Picasso decía que si “un artista copia, un gran artista roba”. Incluso el autor Austin Kleon en su libro “Roba como un artista” te enseña para “enseñarte a robar sustraer ideas con guante blanco y como un artista”a la vez que, revela una frase icónica: “Nada es original”. ¿Qué podemos decir entonces de nuestras ideas? ¿Cuándo y cuánto realmente nos pertenecen?
Elizabeth Gilbert, la misma escritora que nos encandiló con “Comer, rezar, amar”, en otro de sus libros “Libera tu magia” cuenta algo así como que las ideas están girando constantemente en el universo y si no las atrapas y trabajas por concretarlas, otro lo hará por vos.
Es que hay un momento indicado para cada idea y una oportunidad de hacerla tuya y trabajarla. No la concretas vos, lo hace otro.
Ambos libros que refiero además se los recomiendo, porque me parecieron fascinantes. ¿Pero cómo se ligan estos dos libros con el Derecho? Quizás, ambos refieran a ideas y las ideas que no se registra no se protegen.
El Derecho siempre pide pruebas concretas para expedirse, y eso es así también en el mundo de las ideas. Mientras una idea está en abstracto, no está protegida por el Derecho.

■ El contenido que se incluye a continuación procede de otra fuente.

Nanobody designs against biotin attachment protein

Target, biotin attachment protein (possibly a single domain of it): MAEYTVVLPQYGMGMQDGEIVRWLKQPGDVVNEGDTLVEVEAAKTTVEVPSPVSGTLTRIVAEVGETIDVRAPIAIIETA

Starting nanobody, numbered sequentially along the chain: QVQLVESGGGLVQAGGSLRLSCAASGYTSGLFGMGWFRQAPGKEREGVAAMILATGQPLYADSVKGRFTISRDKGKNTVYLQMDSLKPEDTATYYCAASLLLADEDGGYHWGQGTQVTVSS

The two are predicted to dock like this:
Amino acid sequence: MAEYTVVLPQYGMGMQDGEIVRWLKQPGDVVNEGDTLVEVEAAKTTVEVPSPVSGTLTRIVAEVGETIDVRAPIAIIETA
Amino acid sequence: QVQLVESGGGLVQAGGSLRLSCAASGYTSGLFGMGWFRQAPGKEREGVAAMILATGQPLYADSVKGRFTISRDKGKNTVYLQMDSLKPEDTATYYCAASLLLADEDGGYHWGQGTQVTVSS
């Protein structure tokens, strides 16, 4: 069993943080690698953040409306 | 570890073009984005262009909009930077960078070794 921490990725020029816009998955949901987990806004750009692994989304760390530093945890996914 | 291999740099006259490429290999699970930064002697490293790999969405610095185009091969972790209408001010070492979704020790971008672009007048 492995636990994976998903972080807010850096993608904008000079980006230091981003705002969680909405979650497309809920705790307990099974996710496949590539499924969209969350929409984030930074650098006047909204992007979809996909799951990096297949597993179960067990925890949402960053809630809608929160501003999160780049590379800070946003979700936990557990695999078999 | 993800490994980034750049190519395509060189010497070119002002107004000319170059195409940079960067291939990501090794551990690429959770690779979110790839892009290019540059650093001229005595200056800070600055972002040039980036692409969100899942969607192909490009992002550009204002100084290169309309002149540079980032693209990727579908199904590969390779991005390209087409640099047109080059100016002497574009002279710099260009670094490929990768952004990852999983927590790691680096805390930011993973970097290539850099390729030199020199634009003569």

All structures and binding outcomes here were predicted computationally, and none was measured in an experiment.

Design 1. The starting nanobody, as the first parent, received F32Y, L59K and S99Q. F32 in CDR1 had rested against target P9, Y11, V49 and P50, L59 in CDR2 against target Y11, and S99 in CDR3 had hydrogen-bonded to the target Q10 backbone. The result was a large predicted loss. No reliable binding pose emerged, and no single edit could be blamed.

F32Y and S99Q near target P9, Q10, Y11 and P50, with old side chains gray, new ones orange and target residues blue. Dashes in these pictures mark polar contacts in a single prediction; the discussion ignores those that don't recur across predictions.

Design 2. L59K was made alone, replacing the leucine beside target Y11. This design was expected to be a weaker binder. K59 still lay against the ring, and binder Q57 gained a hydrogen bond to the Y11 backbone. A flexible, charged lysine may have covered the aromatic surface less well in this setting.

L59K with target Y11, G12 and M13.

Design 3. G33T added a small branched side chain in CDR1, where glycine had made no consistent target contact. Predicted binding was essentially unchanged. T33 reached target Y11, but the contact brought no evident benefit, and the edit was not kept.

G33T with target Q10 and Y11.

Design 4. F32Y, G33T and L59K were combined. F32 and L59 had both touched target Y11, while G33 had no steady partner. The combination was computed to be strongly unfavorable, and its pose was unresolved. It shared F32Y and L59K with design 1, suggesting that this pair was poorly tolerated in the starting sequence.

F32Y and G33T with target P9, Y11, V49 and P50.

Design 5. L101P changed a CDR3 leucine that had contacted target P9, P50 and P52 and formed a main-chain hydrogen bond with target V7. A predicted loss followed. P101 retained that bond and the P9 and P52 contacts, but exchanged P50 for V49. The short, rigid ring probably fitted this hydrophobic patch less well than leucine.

¿Cómo hacer entonces? Bueno, ese consejo que te dio tu mamá de no cuentes nada hasta que no lo concretes, tiene algo de superstición o de intuición materna pero además tiene mucho de jurídico.
Comienza a concretar tu idea para que pueda tener protección en el mundo de la Propiedad Intelectual. Si es un modelo de negocio: redacta un manual, detalla los procesos para llevarlo a cabo, genera un ISBN (), como un libro.
Si lo que quieres proteger es una marca o un logo, busca primero en redes y en el INPI a ver si podés registrarla.
Hay varios institutos en este mundo que protegen de distintas formas a diversas creaciones de la mente. Marcas, derecho de autor, patentes de invención, modelos y diseños. Pero no puedo ir al INPI o a la Dirección de Derecho de Autor a contarles el cuento de mi creación.
Una breve conclusión es que las ideas se trabajan, para concretarlas, como así también para poder defenderlas.